FIG. 2 is a perspective view of FIG. 1 viewed from the back surface side.

FIG. 3 is a side view of the above embodiment.

FIG. 4 is a perspective view of a conventional thick film hybrid integrated circuit as viewed from the front side.

FIG. 5 is a perspective view of FIG. 4 viewed from the back side.

FIG. 6 is a side view of the above conventional example.

FIG. 7 is a side view showing an enlarged main part of the embodiment of FIG.

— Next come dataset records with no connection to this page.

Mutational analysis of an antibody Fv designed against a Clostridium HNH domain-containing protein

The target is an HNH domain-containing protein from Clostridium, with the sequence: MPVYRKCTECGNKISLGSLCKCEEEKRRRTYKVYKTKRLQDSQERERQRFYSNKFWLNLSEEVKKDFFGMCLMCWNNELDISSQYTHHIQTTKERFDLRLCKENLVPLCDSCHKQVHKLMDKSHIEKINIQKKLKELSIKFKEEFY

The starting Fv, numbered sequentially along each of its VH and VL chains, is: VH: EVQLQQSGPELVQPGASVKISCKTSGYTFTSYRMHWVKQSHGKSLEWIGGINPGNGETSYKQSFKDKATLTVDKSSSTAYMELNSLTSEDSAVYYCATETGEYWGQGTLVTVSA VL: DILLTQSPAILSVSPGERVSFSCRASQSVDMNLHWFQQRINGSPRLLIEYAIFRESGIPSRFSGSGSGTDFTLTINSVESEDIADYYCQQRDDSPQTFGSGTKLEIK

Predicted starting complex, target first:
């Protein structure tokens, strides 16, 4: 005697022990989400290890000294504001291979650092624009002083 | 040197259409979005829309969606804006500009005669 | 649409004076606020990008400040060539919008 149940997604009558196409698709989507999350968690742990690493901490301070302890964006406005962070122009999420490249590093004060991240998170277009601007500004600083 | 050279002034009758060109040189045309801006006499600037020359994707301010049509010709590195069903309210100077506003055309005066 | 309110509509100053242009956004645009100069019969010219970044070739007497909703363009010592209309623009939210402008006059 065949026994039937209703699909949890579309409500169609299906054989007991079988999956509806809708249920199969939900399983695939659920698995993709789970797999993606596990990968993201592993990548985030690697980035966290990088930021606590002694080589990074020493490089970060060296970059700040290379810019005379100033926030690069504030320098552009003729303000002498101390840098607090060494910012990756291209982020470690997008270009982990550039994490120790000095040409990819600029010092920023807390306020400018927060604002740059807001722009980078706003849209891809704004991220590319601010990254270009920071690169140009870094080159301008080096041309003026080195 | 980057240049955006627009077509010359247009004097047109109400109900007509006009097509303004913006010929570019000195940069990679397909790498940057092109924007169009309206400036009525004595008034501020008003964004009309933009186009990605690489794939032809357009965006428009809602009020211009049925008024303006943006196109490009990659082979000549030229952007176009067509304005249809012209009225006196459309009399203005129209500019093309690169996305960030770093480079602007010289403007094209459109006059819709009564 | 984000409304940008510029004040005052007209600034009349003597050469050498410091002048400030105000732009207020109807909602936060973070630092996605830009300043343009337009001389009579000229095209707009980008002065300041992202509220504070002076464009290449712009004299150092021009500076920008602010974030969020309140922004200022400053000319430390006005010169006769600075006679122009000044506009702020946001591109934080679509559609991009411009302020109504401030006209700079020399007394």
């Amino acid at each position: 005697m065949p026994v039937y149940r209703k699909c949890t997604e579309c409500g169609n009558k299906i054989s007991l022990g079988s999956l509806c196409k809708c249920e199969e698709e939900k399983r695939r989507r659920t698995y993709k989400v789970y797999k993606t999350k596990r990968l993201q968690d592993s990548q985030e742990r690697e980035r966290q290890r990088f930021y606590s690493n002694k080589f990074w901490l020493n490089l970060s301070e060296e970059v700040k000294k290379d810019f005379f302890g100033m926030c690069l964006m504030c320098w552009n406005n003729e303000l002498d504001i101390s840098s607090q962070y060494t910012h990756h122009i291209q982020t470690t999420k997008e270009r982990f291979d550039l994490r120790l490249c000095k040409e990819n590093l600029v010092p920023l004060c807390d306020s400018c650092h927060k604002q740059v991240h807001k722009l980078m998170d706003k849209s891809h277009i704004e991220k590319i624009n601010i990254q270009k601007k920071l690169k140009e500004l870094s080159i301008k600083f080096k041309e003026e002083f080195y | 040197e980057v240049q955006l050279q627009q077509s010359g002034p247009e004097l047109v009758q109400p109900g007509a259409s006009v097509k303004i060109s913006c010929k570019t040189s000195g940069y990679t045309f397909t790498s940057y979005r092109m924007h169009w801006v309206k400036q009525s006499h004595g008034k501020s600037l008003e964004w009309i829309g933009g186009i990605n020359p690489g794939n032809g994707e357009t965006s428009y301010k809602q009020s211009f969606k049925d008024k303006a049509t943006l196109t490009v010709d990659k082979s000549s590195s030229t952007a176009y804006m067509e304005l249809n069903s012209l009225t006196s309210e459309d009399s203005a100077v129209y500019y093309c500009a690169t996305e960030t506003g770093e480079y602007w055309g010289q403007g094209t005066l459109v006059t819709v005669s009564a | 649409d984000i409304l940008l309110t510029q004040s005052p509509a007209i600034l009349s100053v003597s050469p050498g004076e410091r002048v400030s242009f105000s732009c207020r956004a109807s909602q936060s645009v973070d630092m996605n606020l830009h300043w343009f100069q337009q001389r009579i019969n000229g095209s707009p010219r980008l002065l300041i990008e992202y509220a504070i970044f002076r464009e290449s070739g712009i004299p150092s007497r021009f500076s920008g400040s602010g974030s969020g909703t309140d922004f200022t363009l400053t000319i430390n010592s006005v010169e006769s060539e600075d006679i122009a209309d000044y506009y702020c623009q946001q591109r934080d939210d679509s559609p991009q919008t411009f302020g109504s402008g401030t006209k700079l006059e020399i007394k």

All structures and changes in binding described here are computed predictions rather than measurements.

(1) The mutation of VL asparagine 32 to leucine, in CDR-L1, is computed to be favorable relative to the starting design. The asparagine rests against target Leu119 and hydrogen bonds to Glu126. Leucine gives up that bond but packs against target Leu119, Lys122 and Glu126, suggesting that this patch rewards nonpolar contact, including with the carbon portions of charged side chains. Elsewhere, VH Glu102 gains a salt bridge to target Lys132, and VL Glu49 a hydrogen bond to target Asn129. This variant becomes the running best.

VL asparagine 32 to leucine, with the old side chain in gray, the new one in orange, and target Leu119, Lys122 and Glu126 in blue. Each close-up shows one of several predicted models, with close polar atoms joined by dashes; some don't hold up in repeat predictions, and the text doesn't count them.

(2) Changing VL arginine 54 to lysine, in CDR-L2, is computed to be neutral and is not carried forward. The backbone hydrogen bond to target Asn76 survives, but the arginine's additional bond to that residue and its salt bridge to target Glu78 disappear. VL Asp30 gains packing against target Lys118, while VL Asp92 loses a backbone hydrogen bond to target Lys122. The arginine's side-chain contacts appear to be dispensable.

FIG. 8 is a perspective view of a thick film hybrid integrated circuit according to another embodiment of the present invention viewed from the back surface side.

[Explanation of symbols]

 1 Substrate 2a, 2b Land 3a, 3b, 3c Electronic component 4a, 4b Thick film conductor 5 Adhesive 6 Heat sink

Claims (2)

[Claims] 1. An insulating substrate, a conductor circuit formed on a front surface of the substrate, an electronic component mounted on the conductor circuit, and a heat dissipation plate bonded to almost the entire back surface of the substrate via an adhesive. A thick film hybrid integrated circuit comprising a plurality of projecting thick film conductors formed between the heat sink and the substrate over substantially the entire back surface of the substrate. 2. The thick film hybrid integrated circuit according to claim 1, wherein the thick film conductor for heat dissipation is formed in a plurality of pieces so as to increase the overall surface area.